SIUE School of Pharmacy
- Type: Public
- Dean: Mark Luer
- Academic staff: 39
- Doctoral students: 324
- Location: Edwardsville, Illinois, U.S.
- Website: www.siue.edu/pharmacy

= SIUE School of Pharmacy =

Pharmacy school in Edwardsville, Illinois, US

SIUE School of Pharmacy is an academic unit of Southern Illinois University Edwardsville located in Edwardsville, Illinois, United States. Opened in 2005, it is one of six pharmacy schools in Illinois and the only one located outside the Chicago metropolitan area.

==Overview==
Established in 2005, the SIUE School of Pharmacy is composed of the Departments of Pharmaceutical Sciences and Pharmacy Practice with a combined faculty of 42, most of whom hold doctoral degrees.

Currently, the school offers only the professional practice Doctor of Pharmacy (Pharm.D.) degree. This program is a four year course of study following a minimum prerequisite of two years of pre-pharmacy study. The program includes 3 years of study on the Edwardsville campus and one full year of "on-the-job" education at an area clinical site.

Admitting about 80 students per year, the school has more than 300 students.

===The Express Scripts Drug Information & Wellness Center===

The Center is a unit of the Department of Pharmacy Practice and serves as a drug information and wellness center for Central and Southern Illinois. It is named in recognition of the Express Scripts Foundation's multi-year support of the School.
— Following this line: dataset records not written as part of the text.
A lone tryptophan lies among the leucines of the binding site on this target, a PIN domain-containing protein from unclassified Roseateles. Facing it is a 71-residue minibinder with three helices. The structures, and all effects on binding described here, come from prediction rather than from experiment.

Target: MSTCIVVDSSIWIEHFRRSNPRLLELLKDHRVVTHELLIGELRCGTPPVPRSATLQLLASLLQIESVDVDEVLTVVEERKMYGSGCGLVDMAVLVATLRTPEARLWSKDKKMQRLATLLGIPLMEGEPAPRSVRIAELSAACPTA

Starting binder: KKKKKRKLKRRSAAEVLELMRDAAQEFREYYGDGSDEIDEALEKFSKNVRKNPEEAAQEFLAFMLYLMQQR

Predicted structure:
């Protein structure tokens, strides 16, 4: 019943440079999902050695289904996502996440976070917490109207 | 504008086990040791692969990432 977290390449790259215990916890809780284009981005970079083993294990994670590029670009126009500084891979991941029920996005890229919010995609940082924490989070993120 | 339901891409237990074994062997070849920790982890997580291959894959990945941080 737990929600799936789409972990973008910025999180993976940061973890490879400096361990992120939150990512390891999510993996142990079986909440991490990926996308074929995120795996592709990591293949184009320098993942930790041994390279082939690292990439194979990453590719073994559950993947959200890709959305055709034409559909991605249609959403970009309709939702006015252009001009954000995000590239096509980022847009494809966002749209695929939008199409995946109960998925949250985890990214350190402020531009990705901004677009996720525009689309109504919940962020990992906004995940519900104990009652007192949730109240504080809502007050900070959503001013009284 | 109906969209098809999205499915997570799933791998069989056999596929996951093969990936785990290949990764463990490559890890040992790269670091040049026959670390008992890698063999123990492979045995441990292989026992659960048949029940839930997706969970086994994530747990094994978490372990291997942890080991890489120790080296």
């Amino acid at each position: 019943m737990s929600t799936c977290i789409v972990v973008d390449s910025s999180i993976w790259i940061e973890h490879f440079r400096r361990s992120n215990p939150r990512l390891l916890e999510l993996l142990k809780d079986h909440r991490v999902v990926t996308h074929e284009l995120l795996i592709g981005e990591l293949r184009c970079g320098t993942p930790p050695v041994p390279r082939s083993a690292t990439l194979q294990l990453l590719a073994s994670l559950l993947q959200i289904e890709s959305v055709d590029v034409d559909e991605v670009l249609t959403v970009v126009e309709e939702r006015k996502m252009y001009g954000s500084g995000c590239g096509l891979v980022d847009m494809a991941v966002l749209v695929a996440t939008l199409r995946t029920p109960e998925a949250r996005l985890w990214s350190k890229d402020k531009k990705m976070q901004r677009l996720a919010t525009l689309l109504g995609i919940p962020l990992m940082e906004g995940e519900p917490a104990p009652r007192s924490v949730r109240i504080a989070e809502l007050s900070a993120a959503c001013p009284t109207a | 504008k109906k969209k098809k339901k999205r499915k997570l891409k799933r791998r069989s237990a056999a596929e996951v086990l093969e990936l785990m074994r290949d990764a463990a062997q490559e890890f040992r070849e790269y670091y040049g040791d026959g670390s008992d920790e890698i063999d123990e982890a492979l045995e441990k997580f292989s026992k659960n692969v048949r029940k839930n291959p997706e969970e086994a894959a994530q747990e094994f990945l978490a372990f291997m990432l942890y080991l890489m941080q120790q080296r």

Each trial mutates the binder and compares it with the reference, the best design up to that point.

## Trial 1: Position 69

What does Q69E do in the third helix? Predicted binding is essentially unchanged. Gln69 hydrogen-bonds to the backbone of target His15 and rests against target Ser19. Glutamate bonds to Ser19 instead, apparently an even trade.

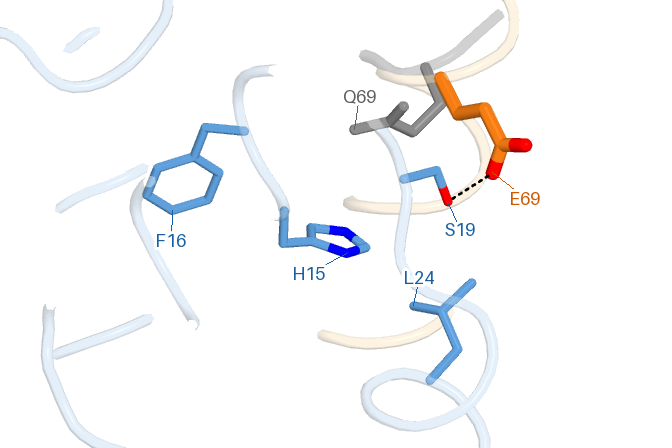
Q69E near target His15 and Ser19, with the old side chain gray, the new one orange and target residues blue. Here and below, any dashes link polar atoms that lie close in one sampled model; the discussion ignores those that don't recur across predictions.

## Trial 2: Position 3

===International recognition===

The SIUE School of Pharmacy gained international recognition when, in 2009, it organized and hosted the Strategic Planning Summit for the Advancement of Pain and Palliative Care Pharmacy with a Mayday Fund grant to "...educate and discuss the concepts of pain and palliative care and how those concepts pertains to today’s professional pharmacist." The recommendations of the Summit were accepted in July 2010 by the American Academy of Hospice and Palliative Medicine (AAHPM).

==Facilities==
The SIUE School of Pharmacy has its offices and principal laboratories in the School of Pharmacy Lab Building in the University Park research and technology complex on the SIUE campus. Classrooms and additional labs and offices are in the 200 University Park Building, the Technology and Management Center, and the Biotechnology Laboratory Incubator, all also located in University Park.

==Accreditation==
The SIUE School of Pharmacy is fully accredited by the Accreditation Council for Pharmacy Education (ACPE).